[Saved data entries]
>>>>>
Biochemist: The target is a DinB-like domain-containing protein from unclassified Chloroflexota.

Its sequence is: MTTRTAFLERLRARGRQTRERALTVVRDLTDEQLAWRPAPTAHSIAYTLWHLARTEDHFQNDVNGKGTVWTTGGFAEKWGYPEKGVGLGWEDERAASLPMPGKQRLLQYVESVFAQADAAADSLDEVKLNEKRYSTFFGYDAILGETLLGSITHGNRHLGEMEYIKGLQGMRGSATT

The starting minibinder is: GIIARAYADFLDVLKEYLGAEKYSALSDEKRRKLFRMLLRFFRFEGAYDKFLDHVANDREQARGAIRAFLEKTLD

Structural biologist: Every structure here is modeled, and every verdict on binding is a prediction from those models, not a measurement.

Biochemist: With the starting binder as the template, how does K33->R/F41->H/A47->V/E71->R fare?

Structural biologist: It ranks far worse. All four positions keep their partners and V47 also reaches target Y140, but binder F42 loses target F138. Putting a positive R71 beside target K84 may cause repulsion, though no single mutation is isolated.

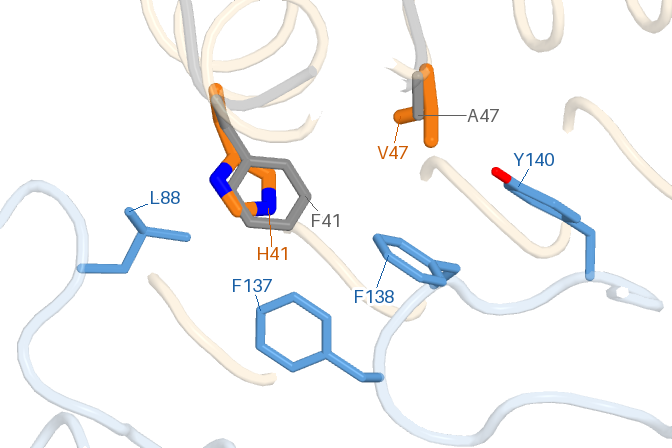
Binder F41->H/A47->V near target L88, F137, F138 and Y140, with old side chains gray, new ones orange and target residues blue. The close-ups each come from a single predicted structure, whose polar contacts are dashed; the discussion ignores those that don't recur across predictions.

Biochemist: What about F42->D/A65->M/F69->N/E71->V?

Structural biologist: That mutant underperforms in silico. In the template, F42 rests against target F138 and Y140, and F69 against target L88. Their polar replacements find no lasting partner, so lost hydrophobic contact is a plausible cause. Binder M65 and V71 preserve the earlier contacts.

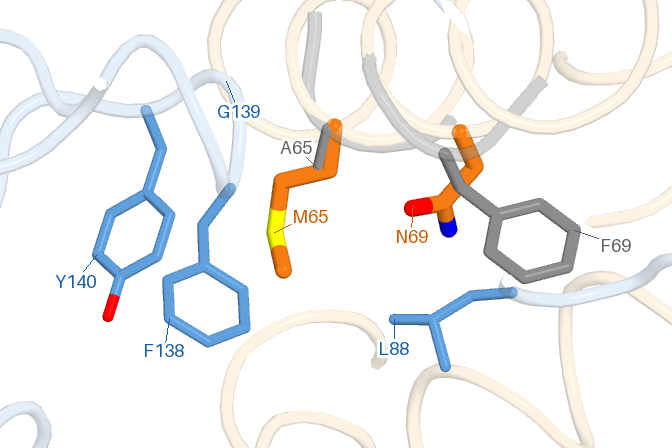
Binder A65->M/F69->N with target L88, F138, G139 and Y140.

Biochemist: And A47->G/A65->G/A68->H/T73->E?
<<<<<
● **PROBLEM DESCRIPTION**:
Can the entries above be repeated exactly, without their pictures?

● **TASK OUTPUT**:
Biochemist: The target is a DinB-like domain-containing protein from unclassified Chloroflexota.

Its sequence is: MTTRTAFLERLRARGRQTRERALTVVRDLTDEQLAWRPAPTAHSIAYTLWHLARTEDHFQNDVNGKGTVWTTGGFAEKWGYPEKGVGLGWEDERAASLPMPGKQRLLQYVESVFAQADAAADSLDEVKLNEKRYSTFFGYDAILGETLLGSITHGNRHLGEMEYIKGLQGMRGSATT

The starting minibinder is: GIIARAYADFLDVLKEYLGAEKYSALSDEKRRKLFRMLLRFFRFEGAYDKFLDHVANDREQARGAIRAFLEKTLD

Structural biologist: Every structure here is modeled, and every verdict on binding is a prediction from those models, not a measurement.

Biochemist: With the starting binder as the template, how does K33->R/F41->H/A47->V/E71->R fare?

Structural biologist: It ranks far worse. All four positions keep their partners and V47 also reaches target Y140, but binder F42 loses target F138. Putting a positive R71 beside target K84 may cause repulsion, though no single mutation is isolated.

Binder F41->H/A47->V near target L88, F137, F138 and Y140, with old side chains gray, new ones orange and target residues blue. The close-ups each come from a single predicted structure, whose polar contacts are dashed; the discussion ignores those that don't recur across predictions.

Biochemist: What about F42->D/A65->M/F69->N/E71->V?

Structural biologist: That mutant underperforms in silico. In the template, F42 rests against target F138 and Y140, and F69 against target L88. Their polar replacements find no lasting partner, so lost hydrophobic contact is a plausible cause. Binder M65 and V71 preserve the earlier contacts.

Binder A65->M/F69->N with target L88, F138, G139 and Y140.

Biochemist: And A47->G/A65->G/A68->H/T73->E?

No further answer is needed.